START Material supplied
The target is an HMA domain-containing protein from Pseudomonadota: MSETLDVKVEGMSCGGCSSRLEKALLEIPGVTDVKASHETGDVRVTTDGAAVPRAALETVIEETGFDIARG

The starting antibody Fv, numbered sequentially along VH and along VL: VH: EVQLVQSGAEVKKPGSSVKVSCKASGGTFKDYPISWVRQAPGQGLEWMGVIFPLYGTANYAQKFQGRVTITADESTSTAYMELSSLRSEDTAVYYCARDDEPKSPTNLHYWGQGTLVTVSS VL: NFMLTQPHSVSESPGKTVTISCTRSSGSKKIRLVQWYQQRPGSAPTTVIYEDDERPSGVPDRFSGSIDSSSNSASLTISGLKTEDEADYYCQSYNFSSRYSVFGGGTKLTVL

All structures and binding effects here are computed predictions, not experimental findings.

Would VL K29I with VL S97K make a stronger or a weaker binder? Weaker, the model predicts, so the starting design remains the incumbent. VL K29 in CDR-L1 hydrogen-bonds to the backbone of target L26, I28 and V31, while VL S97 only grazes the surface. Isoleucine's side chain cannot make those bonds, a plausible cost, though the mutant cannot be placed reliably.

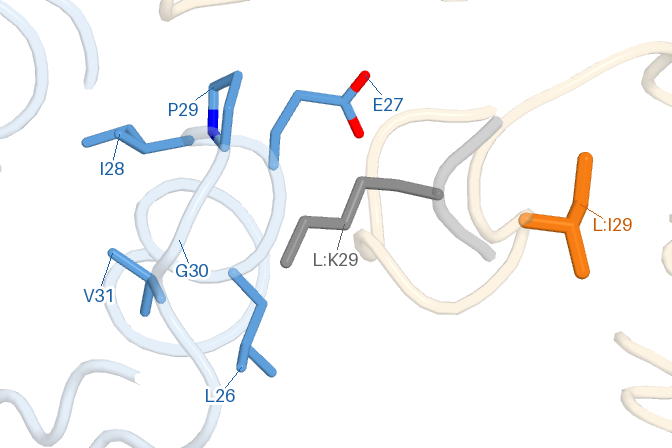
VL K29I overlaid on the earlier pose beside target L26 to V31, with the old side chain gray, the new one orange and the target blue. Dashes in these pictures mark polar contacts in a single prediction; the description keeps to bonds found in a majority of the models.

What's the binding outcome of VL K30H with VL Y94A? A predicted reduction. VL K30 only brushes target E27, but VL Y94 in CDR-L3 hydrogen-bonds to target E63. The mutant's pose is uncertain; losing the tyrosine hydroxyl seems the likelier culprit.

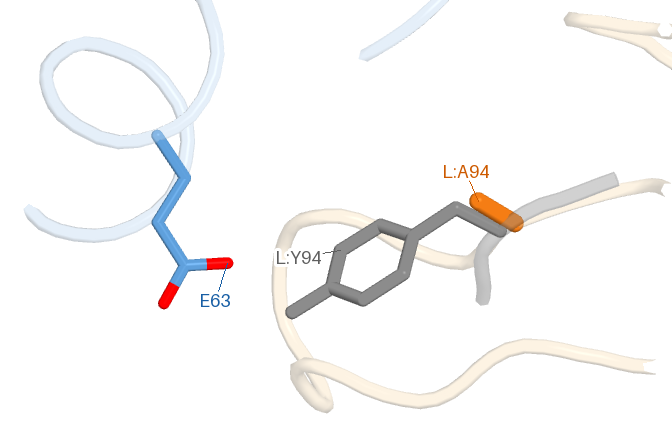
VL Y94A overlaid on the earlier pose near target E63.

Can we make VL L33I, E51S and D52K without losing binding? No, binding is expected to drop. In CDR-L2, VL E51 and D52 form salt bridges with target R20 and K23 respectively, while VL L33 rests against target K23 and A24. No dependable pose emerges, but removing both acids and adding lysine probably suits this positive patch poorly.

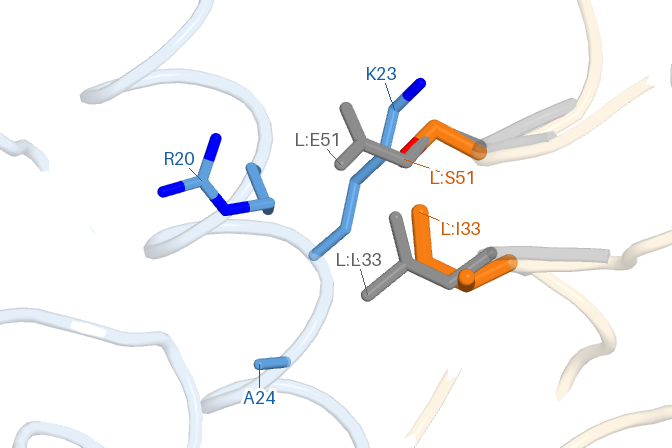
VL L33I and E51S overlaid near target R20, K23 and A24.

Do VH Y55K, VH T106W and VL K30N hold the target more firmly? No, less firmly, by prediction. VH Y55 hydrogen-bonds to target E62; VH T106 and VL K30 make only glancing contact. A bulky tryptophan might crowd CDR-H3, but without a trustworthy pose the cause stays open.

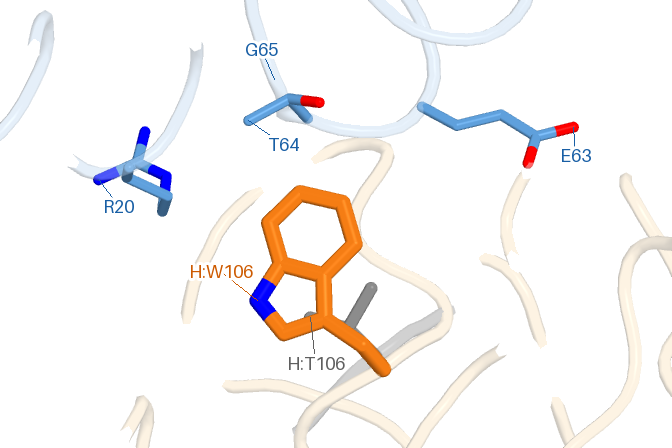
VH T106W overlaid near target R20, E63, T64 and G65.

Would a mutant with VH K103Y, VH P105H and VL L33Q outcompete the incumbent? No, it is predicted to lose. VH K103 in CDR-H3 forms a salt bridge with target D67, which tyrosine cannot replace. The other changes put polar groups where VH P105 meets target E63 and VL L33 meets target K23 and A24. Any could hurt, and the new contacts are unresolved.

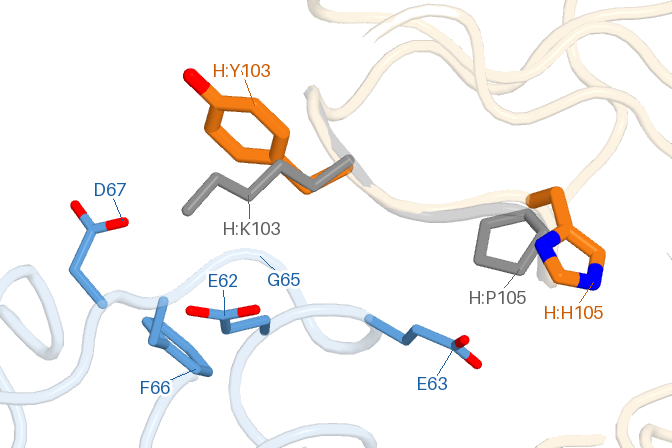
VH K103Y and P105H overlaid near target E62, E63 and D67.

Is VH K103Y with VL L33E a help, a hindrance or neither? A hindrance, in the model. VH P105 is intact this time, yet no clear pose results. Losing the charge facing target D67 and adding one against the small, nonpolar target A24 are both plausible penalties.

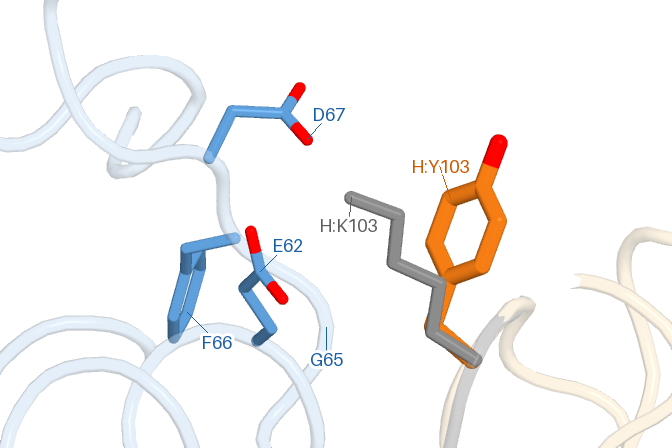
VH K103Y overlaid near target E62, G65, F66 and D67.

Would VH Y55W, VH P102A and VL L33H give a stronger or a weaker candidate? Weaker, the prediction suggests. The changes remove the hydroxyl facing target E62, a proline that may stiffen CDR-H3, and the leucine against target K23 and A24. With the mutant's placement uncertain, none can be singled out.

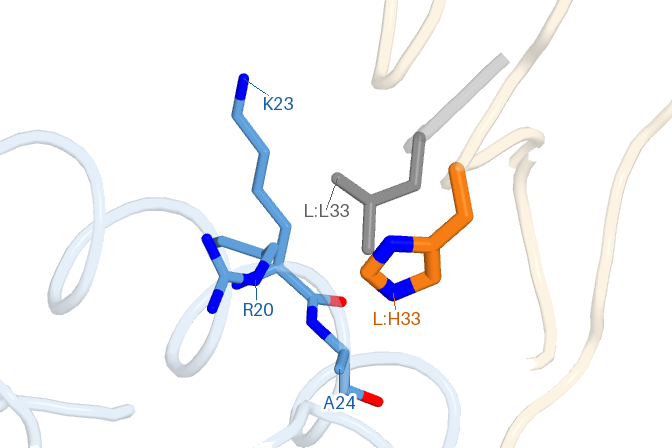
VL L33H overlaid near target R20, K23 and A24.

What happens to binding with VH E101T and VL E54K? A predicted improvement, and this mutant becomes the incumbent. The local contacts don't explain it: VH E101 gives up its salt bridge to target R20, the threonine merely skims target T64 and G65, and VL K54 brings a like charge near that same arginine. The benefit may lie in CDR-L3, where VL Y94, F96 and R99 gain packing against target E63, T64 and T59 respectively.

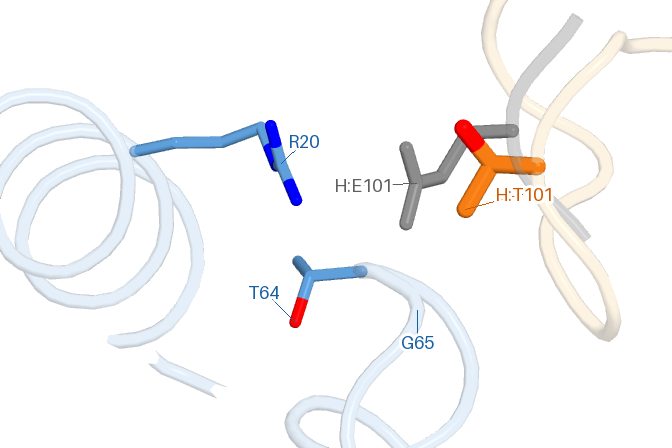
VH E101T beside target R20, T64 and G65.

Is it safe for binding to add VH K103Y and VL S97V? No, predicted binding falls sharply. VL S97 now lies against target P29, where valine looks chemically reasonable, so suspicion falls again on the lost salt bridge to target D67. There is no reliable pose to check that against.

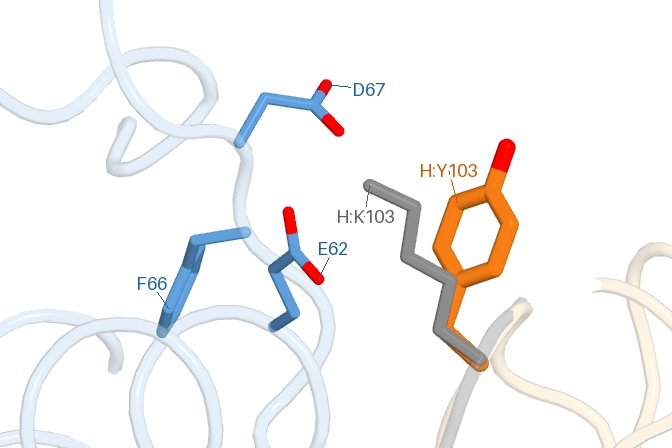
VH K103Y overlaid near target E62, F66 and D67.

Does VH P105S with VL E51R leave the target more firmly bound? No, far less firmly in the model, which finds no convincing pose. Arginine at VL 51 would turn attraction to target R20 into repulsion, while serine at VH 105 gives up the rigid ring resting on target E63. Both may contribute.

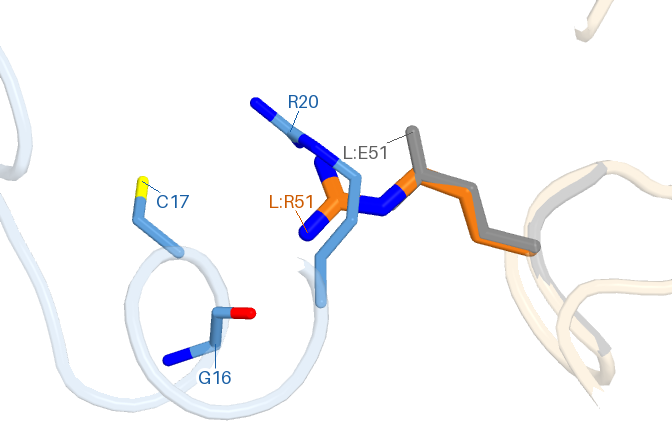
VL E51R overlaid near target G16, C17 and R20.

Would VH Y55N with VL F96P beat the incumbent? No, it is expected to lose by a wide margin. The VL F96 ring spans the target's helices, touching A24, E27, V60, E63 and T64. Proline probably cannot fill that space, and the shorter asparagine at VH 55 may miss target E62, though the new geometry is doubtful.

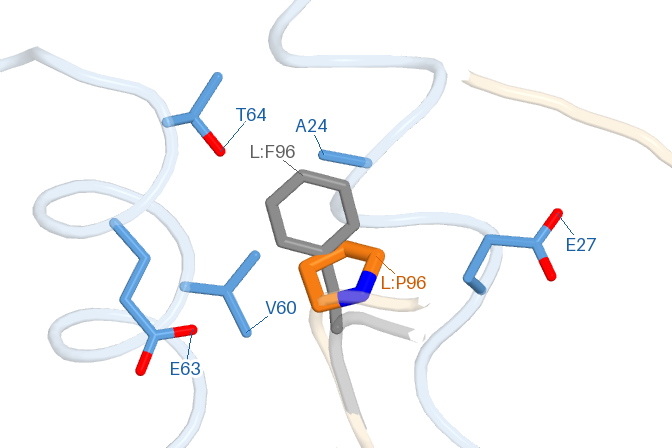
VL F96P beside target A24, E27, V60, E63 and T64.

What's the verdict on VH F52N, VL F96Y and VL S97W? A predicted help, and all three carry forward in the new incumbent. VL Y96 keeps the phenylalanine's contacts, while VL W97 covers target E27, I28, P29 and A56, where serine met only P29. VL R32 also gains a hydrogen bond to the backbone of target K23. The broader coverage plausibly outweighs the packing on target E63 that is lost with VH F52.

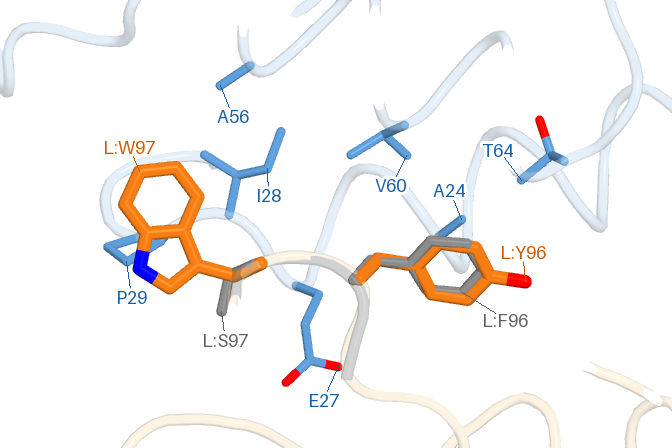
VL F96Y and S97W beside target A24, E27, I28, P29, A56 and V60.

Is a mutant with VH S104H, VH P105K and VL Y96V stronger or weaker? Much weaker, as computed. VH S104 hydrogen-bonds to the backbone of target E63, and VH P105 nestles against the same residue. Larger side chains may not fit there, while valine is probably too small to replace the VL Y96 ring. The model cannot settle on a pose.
END Material supplied
__Exercise brief__.
Filter the records above for the string "computed" and copy each matching line.

__Result__.
All structures and binding effects here are computed predictions, not experimental findings.
Is a mutant with VH S104H, VH P105K and VL Y96V stronger or weaker? Much weaker, as computed. VH S104 hydrogen-bonds to the backbone of target E63, and VH P105 nestles against the same residue. Larger side chains may not fit there, while valine is probably too small to replace the VL Y96 ring. The model cannot settle on a pose.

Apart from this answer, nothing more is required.